# TASK ITEM:
Word for word, retype the lines from the one containing "Isoleucine 3 to glycine and" to the one containing "Student: What about arginine 4 to glycine?" below, keeping both end lines and dropping the pictures.

# RAW DATA:
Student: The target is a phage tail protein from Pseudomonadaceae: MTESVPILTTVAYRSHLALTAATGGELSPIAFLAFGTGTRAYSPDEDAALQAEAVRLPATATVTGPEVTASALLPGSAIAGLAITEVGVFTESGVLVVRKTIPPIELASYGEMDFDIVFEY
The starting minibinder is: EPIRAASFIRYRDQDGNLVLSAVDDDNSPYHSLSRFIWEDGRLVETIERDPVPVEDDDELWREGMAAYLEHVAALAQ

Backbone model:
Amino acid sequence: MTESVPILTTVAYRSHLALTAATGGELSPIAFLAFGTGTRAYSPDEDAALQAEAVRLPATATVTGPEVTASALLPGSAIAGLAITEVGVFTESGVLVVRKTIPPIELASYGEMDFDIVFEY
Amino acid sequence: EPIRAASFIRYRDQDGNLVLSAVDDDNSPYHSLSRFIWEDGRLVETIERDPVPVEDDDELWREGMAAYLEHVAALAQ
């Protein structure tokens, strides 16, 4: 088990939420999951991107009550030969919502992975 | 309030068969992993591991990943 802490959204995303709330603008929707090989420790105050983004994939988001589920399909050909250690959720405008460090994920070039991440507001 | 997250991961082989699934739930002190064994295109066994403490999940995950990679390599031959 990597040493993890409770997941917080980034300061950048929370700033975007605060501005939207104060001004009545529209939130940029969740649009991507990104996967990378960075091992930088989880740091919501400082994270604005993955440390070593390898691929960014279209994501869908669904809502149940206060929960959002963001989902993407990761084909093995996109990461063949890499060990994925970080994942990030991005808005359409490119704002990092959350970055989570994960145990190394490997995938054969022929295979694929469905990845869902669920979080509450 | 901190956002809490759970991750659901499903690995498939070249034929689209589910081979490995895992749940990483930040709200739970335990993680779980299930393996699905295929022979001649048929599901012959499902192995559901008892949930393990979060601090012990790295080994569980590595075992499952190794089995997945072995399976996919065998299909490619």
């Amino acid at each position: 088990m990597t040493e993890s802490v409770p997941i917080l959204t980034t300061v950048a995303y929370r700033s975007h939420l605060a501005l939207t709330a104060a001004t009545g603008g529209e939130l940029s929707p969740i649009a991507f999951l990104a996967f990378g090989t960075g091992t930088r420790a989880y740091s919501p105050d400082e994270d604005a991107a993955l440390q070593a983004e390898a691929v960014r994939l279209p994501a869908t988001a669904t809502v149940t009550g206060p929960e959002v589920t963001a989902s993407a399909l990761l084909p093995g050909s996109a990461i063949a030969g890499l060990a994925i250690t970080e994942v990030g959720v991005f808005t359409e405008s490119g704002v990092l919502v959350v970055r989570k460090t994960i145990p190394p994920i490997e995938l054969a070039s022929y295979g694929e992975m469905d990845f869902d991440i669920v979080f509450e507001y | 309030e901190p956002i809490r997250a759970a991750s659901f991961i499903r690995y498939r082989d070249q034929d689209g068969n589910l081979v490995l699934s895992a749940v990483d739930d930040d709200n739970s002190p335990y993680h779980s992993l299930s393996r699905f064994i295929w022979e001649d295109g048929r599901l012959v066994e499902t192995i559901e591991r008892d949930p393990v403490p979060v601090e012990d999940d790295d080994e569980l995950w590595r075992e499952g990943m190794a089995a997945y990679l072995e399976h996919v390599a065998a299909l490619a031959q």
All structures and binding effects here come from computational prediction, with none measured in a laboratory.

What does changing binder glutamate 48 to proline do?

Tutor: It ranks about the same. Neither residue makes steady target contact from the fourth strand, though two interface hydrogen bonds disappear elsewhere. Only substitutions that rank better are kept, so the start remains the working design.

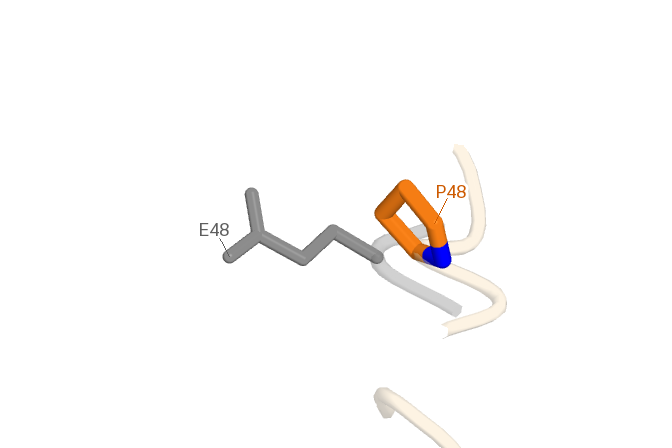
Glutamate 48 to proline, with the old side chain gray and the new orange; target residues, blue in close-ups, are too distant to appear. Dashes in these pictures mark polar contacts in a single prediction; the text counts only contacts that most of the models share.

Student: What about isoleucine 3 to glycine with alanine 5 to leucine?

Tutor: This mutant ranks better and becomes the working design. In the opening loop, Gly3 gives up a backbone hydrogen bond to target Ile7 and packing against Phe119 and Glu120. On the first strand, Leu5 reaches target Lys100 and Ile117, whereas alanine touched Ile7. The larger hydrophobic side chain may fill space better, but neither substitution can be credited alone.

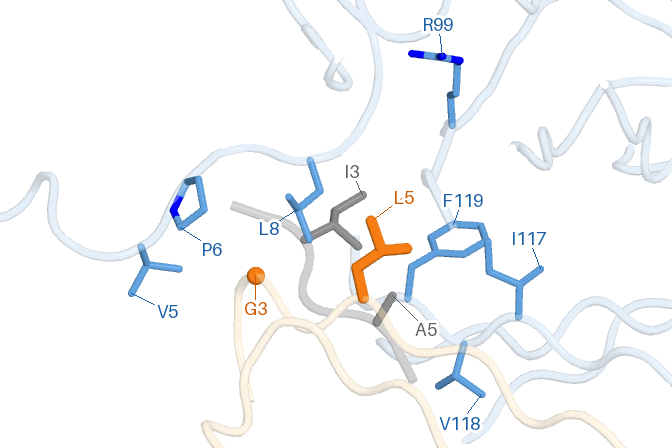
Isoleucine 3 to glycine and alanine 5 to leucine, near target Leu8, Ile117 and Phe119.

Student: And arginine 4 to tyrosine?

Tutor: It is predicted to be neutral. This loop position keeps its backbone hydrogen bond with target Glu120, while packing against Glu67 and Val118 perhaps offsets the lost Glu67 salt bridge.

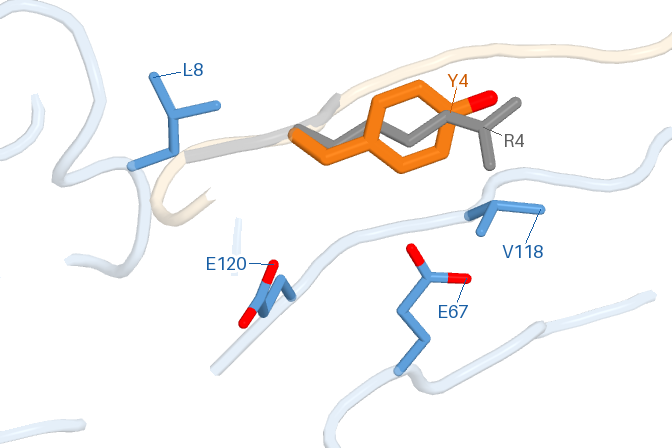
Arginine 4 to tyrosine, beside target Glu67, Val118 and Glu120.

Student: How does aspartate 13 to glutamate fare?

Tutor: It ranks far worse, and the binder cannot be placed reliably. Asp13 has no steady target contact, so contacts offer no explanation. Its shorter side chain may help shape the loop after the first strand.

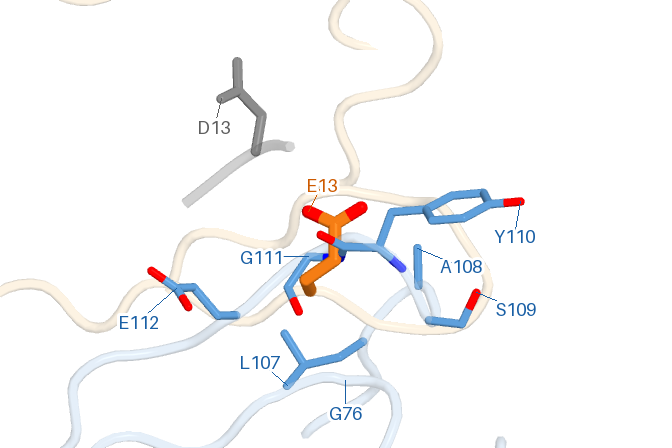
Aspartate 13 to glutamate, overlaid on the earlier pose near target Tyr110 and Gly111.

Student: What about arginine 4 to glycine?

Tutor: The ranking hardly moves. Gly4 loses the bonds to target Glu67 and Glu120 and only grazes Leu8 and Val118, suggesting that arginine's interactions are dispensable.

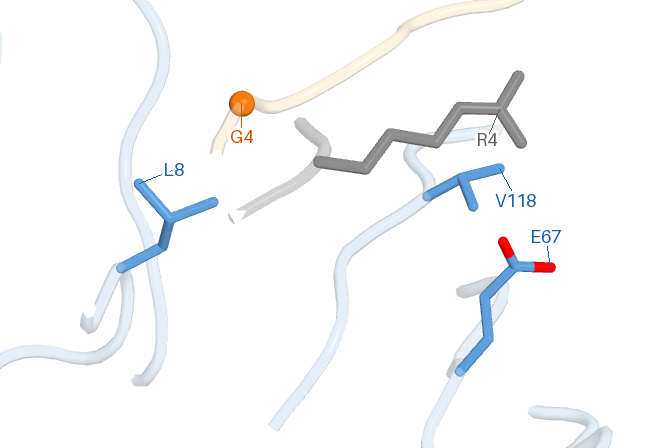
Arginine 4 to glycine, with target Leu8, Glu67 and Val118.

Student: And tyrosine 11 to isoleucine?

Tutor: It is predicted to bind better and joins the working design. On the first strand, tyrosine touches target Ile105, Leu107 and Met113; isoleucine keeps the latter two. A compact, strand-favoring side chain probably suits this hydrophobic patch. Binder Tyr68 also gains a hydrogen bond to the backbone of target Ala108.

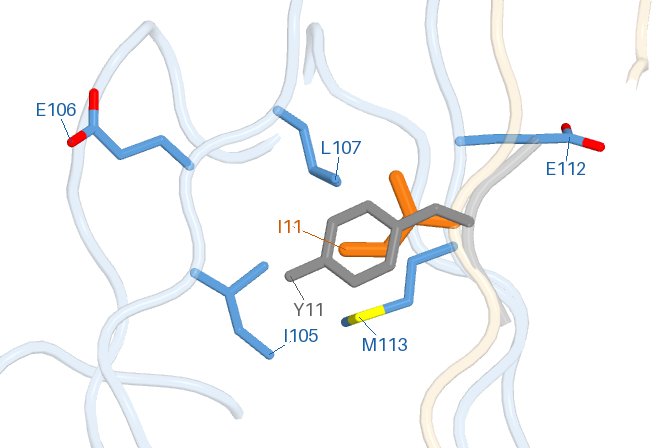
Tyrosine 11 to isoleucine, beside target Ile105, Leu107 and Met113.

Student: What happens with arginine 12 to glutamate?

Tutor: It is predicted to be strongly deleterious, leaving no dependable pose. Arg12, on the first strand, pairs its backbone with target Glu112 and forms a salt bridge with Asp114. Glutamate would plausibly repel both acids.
--
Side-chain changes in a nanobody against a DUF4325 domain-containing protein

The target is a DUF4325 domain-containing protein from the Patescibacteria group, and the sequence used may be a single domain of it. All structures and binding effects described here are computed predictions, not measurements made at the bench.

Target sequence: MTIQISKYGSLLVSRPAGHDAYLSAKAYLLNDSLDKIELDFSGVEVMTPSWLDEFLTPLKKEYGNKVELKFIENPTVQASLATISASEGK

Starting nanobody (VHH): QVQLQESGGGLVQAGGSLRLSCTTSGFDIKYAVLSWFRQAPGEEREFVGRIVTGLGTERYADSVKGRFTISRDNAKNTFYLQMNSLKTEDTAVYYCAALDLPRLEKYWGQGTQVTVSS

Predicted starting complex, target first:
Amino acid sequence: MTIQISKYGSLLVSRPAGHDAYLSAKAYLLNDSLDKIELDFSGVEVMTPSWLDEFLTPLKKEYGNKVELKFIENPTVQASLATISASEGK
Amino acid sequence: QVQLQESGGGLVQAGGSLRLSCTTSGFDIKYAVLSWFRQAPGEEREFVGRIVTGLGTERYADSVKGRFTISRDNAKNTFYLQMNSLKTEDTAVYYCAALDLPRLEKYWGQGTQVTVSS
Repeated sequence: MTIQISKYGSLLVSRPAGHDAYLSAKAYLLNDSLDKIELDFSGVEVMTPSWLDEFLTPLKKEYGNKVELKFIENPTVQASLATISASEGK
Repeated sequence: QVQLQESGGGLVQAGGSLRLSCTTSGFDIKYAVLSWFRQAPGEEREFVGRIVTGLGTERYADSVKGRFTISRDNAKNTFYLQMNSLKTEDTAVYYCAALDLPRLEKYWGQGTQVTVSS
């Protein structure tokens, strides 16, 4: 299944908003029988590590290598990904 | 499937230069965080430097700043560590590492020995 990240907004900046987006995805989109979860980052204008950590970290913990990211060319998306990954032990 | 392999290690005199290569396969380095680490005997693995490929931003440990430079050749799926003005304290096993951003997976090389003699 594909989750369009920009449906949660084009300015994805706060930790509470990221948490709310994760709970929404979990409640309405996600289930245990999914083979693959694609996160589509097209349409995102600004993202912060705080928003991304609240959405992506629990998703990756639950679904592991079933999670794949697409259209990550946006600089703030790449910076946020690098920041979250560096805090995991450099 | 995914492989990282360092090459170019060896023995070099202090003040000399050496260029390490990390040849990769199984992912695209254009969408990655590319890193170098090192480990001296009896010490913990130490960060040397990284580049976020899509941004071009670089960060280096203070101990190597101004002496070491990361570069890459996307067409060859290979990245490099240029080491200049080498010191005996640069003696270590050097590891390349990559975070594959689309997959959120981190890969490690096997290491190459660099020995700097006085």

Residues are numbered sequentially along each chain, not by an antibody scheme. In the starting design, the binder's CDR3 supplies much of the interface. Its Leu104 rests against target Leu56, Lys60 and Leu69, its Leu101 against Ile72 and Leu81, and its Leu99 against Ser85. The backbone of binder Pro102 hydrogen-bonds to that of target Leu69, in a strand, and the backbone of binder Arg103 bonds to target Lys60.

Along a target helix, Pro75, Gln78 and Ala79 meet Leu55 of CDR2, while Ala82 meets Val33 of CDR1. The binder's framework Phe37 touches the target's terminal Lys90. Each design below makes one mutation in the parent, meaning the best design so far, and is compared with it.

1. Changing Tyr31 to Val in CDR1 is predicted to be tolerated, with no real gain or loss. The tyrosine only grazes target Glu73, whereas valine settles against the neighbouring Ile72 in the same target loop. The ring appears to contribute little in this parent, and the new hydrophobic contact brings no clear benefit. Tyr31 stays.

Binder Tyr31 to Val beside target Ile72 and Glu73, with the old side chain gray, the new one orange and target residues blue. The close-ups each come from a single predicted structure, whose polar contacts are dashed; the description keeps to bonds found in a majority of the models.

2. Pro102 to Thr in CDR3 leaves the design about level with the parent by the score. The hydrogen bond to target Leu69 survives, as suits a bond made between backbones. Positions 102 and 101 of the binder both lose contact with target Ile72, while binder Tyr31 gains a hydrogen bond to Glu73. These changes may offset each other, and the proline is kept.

# SOLUTION FOR THIS TASK:
Isoleucine 3 to glycine and alanine 5 to leucine, near target Leu8, Ile117 and Phe119.

Student: And arginine 4 to tyrosine?

Tutor: It is predicted to be neutral. This loop position keeps its backbone hydrogen bond with target Glu120, while packing against Glu67 and Val118 perhaps offsets the lost Glu67 salt bridge.

Arginine 4 to tyrosine, beside target Glu67, Val118 and Glu120.

Student: How does aspartate 13 to glutamate fare?

Tutor: It ranks far worse, and the binder cannot be placed reliably. Asp13 has no steady target contact, so contacts offer no explanation. Its shorter side chain may help shape the loop after the first strand.

Aspartate 13 to glutamate, overlaid on the earlier pose near target Tyr110 and Gly111.

Student: What about arginine 4 to glycine?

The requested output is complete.